Streamlining B2C operations

Banking is in essence a transactional business, involving millions of daily transactions. Efficiency is paramount to keeping costs low in banking, and it is not only large banking groups that need to focus on efficiency but also smaller banks, which can see significant improvements in customer service levels as well as cost savings if they focus on streamlining their operations.

For banks of all sizes, a legacy of old, established systems can prove to be a substantial hurdle to streamlining processes. Smaller banks have the edge here in that they have more options when it comes to changing or upgrading existing systems as requirements are inevitably less complex when information technology systems operate on a smaller scale.

 Processes involved in B2C banking transactions

Banking transactions in the B2C sphere follow a set, predictable pattern – covering current and savings accounts, credit card transactions, and less regular but larger transactions such as mortgages. Electronic banking has taken away the need for customers to visit branches, and the processes involved are done at extremely low incremental cost by means of electronic platforms.

Other transactions require a degree of manual intervention, with a key example being mortgages. Small banks will each have their own processes for working through a mortgage application, which can be completely manual – or very automated. It is semi-manual processes, such as mortgage applications, that can really benefit from streamlining.

 Using virtualization

For the most automated process, such as current account transactions, it is to a large extent the technology platforms that determine the degree to which operations are streamlined. In the past, banks of all sizes had to establish and maintain large data centers with individual servers and data storage devices.

Though large banks would still maintain their own data centers, a smaller institution can think about virtualization – the process of moving physical servers into pooled clusters of hardware, where a single physical computer can operate several instances of virtual servers. Transactions in banking require interaction with several servers to be fulfilled, and reducing the physical footprint of server hardware by migrating servers to virtual pools can reduce costs and improve performance.

 Make use of a cloud service platform

Virtualization ties into cloud computing, which simply takes virtualization to its natural conclusion. Providers operating cloud computing platforms take care of all the technical elements in a computing platform in terms of both hardware and software. Specialist cloud platforms that cater for banking customers in particular offer software suites that can improve B2C processes on a number of layers.

In fact, a cloud computing platform such as the one run by Infor, established by Charles Phillips, can replace much of the internal information technology infrastructure that many small banks would operate. Cloud service platforms can be an enormous boon to efficiency: instead of relying on your own ability to spend on technical expertise and complex software, you take part in a pooled computing resource that offers vastly superior functionality.

Choose smartly when considering processing platforms

The basis for your business as a financial institution is determined to a great extent by the ability to make use of superior banking platforms. As a bank, you will have a choice in the platforms that you choose to interact with, and which platforms you transact across. There are a number of factors that you have to keep in mind when you pick a platform – it is not simply about the bottom line cost.

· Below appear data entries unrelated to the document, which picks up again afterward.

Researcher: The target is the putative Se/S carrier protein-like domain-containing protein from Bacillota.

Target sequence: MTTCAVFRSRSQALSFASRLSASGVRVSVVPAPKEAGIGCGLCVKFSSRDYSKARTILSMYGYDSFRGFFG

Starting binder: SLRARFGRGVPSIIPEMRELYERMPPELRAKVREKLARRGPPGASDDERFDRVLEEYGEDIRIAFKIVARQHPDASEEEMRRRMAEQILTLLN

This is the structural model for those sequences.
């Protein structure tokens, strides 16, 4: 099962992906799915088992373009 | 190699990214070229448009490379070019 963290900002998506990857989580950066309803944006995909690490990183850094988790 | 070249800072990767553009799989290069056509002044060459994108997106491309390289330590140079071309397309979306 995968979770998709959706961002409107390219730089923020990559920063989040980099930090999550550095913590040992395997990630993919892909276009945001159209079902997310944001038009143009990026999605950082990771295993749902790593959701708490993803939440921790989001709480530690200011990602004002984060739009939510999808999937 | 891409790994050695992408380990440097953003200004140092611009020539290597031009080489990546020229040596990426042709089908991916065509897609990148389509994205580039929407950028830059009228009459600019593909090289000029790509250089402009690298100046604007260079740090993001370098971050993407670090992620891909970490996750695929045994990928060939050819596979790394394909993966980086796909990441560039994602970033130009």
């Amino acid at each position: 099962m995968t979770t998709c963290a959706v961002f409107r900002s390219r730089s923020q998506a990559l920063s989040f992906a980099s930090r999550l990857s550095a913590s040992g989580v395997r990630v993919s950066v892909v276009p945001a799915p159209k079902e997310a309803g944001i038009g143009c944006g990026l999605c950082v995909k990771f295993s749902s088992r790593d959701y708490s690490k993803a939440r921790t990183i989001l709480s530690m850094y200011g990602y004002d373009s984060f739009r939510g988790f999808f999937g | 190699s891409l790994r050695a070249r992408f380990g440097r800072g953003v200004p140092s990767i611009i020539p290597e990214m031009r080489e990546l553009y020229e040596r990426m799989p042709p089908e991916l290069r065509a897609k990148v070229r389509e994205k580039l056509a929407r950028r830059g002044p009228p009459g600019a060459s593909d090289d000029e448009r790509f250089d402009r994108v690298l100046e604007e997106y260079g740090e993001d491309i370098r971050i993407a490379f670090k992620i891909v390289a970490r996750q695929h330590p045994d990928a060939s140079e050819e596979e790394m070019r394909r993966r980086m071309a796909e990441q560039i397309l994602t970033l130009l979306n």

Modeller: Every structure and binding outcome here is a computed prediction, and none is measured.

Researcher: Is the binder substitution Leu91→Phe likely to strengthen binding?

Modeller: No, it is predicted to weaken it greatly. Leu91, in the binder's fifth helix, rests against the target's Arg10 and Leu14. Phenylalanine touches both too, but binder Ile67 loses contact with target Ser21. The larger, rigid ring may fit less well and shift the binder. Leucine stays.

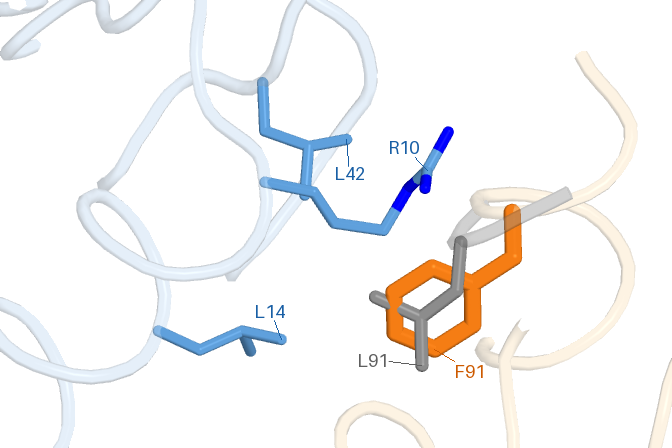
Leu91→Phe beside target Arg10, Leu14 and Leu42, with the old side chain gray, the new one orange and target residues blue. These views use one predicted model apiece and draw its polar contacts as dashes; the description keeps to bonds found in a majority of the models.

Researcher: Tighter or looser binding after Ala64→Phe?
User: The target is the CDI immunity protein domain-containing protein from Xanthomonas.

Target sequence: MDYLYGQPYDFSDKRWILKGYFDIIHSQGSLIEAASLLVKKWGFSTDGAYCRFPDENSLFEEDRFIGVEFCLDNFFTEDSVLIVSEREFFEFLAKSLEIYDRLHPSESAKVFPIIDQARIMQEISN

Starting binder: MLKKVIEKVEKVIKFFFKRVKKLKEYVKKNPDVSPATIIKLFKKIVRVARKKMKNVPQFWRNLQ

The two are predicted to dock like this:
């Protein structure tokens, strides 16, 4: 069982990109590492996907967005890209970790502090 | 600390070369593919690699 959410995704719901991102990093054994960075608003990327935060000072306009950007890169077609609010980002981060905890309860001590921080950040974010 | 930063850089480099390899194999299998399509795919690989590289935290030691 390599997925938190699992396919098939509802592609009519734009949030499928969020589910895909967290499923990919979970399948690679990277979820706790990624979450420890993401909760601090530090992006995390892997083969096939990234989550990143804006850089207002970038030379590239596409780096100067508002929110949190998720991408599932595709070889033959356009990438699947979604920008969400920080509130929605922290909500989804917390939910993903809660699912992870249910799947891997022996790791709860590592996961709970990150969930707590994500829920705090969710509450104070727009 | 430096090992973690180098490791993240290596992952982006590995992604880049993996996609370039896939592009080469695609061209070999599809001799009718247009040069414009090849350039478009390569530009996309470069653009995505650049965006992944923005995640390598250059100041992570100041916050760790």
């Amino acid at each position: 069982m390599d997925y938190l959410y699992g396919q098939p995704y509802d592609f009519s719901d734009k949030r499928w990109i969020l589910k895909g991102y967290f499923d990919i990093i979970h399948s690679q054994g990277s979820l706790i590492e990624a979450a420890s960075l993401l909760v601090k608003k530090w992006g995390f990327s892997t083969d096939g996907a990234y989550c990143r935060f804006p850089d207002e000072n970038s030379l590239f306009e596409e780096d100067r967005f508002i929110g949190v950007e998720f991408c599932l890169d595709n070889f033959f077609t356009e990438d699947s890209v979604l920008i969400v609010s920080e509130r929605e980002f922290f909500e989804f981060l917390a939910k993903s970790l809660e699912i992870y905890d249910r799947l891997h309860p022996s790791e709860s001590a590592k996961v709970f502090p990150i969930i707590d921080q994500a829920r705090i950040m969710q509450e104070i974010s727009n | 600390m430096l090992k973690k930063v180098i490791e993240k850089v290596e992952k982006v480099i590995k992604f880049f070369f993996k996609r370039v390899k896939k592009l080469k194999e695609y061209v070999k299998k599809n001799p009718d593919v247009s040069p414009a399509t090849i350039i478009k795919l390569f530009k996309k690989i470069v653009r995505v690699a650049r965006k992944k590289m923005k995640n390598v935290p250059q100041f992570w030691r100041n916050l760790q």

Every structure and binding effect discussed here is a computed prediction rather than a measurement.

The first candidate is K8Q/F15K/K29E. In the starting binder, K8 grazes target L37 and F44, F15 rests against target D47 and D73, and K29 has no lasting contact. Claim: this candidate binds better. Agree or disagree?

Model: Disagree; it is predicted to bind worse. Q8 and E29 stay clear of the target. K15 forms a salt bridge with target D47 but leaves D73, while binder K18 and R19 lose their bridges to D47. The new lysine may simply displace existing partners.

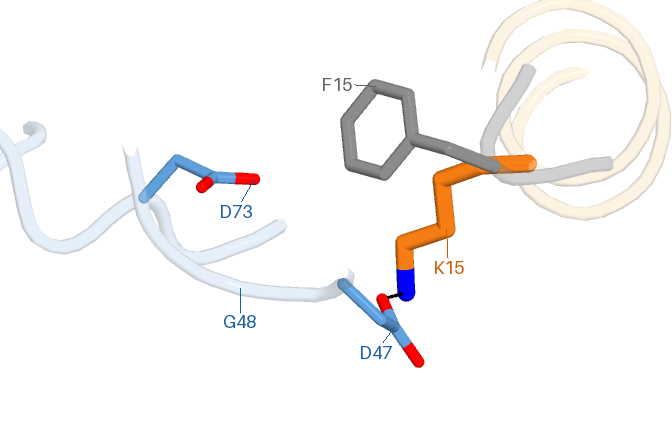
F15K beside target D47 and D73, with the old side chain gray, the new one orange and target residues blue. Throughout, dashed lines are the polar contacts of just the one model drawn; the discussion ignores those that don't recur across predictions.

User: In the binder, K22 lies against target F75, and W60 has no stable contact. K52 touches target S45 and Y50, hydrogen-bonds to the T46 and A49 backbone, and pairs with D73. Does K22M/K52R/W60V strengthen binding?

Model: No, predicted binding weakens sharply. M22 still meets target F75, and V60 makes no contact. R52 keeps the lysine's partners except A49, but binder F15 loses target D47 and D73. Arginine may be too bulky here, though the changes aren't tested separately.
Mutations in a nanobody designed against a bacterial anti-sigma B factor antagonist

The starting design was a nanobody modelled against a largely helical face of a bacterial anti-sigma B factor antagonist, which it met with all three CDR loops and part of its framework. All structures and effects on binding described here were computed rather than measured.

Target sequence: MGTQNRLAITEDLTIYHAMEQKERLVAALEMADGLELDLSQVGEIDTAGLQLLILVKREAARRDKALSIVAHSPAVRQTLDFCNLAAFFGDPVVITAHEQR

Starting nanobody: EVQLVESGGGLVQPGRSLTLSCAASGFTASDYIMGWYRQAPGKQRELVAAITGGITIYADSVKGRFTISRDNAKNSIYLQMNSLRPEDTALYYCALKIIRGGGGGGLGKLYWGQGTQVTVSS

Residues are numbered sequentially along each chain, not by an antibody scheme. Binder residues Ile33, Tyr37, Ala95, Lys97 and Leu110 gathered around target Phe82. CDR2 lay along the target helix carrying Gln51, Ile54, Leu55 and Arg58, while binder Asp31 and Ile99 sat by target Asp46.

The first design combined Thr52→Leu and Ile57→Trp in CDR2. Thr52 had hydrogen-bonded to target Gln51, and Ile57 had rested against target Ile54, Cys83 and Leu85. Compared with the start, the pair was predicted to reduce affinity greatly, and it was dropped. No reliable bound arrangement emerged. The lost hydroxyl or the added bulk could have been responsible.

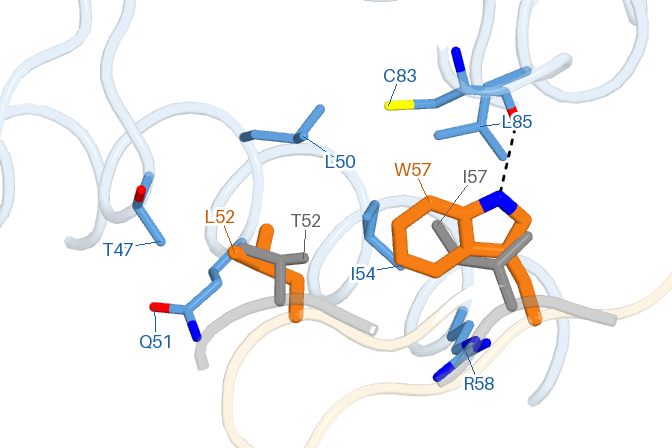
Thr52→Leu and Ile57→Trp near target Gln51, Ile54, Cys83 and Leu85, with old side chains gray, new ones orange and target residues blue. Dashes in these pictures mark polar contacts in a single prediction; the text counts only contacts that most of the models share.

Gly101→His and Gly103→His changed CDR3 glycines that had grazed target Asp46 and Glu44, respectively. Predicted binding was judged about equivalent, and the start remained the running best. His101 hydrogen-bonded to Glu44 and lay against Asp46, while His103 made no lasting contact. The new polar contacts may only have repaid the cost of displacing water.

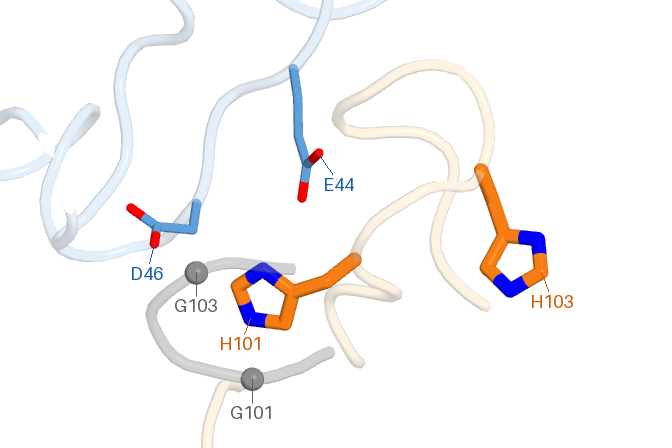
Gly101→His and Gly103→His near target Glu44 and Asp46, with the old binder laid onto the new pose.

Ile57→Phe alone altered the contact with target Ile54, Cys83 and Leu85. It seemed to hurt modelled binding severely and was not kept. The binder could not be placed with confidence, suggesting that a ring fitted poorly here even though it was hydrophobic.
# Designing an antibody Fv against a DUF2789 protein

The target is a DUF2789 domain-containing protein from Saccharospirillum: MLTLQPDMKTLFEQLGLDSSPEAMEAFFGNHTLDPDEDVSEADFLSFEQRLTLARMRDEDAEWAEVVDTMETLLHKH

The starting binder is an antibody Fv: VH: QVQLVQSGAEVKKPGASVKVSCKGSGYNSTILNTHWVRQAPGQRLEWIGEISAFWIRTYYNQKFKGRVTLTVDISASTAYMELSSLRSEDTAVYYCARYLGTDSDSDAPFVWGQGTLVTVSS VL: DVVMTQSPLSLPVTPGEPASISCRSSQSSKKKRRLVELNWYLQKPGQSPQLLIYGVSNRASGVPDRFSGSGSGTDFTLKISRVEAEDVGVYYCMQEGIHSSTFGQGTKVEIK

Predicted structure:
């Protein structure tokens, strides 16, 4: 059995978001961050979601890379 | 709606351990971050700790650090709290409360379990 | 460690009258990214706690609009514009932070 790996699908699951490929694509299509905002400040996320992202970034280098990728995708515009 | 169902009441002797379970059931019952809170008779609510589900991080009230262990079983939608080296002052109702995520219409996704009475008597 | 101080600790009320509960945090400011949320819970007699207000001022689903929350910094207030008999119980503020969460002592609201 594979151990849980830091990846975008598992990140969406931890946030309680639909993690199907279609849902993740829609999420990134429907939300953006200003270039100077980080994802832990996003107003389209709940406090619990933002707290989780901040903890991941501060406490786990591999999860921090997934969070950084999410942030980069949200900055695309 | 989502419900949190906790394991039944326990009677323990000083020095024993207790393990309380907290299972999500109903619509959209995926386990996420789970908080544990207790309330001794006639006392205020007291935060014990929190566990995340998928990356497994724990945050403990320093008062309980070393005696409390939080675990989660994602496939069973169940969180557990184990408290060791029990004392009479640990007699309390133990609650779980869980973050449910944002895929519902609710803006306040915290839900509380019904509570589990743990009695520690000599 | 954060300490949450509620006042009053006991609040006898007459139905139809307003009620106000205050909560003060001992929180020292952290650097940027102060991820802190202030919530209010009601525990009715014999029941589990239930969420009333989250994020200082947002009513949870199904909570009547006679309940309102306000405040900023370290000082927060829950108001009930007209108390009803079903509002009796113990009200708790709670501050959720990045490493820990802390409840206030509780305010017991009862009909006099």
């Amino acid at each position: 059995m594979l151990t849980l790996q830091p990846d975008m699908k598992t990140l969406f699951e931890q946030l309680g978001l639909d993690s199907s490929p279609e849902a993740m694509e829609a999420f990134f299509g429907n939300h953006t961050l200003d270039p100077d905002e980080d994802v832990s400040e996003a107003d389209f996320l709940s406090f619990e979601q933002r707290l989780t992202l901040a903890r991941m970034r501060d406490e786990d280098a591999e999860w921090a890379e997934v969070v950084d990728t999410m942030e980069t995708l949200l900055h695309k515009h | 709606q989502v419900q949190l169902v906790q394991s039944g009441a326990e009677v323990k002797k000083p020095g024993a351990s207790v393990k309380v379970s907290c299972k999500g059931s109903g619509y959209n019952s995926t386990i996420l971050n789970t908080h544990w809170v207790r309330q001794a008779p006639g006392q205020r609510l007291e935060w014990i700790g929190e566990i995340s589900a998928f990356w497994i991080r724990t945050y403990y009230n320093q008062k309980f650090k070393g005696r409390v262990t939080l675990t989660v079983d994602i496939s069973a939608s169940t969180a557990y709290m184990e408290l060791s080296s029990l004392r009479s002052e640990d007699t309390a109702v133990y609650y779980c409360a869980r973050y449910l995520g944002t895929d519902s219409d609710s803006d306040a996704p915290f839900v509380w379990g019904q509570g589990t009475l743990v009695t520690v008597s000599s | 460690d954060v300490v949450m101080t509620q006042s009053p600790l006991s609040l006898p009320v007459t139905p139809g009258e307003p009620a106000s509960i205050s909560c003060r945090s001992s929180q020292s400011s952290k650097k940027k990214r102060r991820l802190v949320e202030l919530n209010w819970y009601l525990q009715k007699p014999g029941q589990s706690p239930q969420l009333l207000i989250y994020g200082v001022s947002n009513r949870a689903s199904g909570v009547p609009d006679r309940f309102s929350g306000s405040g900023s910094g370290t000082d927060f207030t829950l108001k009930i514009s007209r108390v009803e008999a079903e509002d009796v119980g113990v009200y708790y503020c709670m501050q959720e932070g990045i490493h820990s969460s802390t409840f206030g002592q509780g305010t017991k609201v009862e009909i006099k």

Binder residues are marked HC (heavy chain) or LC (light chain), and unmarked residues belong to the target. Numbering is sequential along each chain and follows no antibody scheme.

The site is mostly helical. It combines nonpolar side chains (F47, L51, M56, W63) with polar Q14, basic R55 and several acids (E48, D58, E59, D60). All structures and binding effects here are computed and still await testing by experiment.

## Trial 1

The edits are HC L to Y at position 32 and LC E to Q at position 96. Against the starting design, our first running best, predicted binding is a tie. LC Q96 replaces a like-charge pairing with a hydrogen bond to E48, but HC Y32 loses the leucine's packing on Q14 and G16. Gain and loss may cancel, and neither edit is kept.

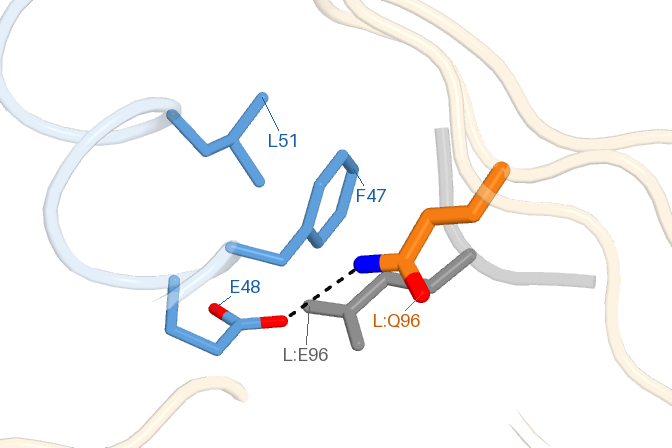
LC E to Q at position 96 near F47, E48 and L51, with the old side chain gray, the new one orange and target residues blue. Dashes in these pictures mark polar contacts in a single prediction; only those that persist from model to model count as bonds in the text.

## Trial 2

Service providers that offer the cheapest solutions are not necessarily the business partners that offer the most streamlined solutions. By saving a small amount on the cost of a platform, you could be sacrificing business efficiency as well as customer satisfaction.

 Think through processes

Though a lot of improvements can be achieved simply by optimizing the technology behind processes, it is often the process itself and the steps involved that requires a rethink. For more manual processes, such as mortgage applications or applications for large loans, it is particularly important to think through the actual process requirements as a lot of the work done is fulfilled with the assistance of human interaction.

Compared to computer resources, human resources is not as easy to scale and optimize. Neither is the continuous improvement in computing power of help to improve the flow of all processes: at some point, a bank employee may need to sit face to face with a customer, and reducing the number of steps in this interaction could help to cut staffing costs. It is therefore important that banks think not only about the technology element when it comes to process improvement, but also about the process itself and the manual aspects it involves.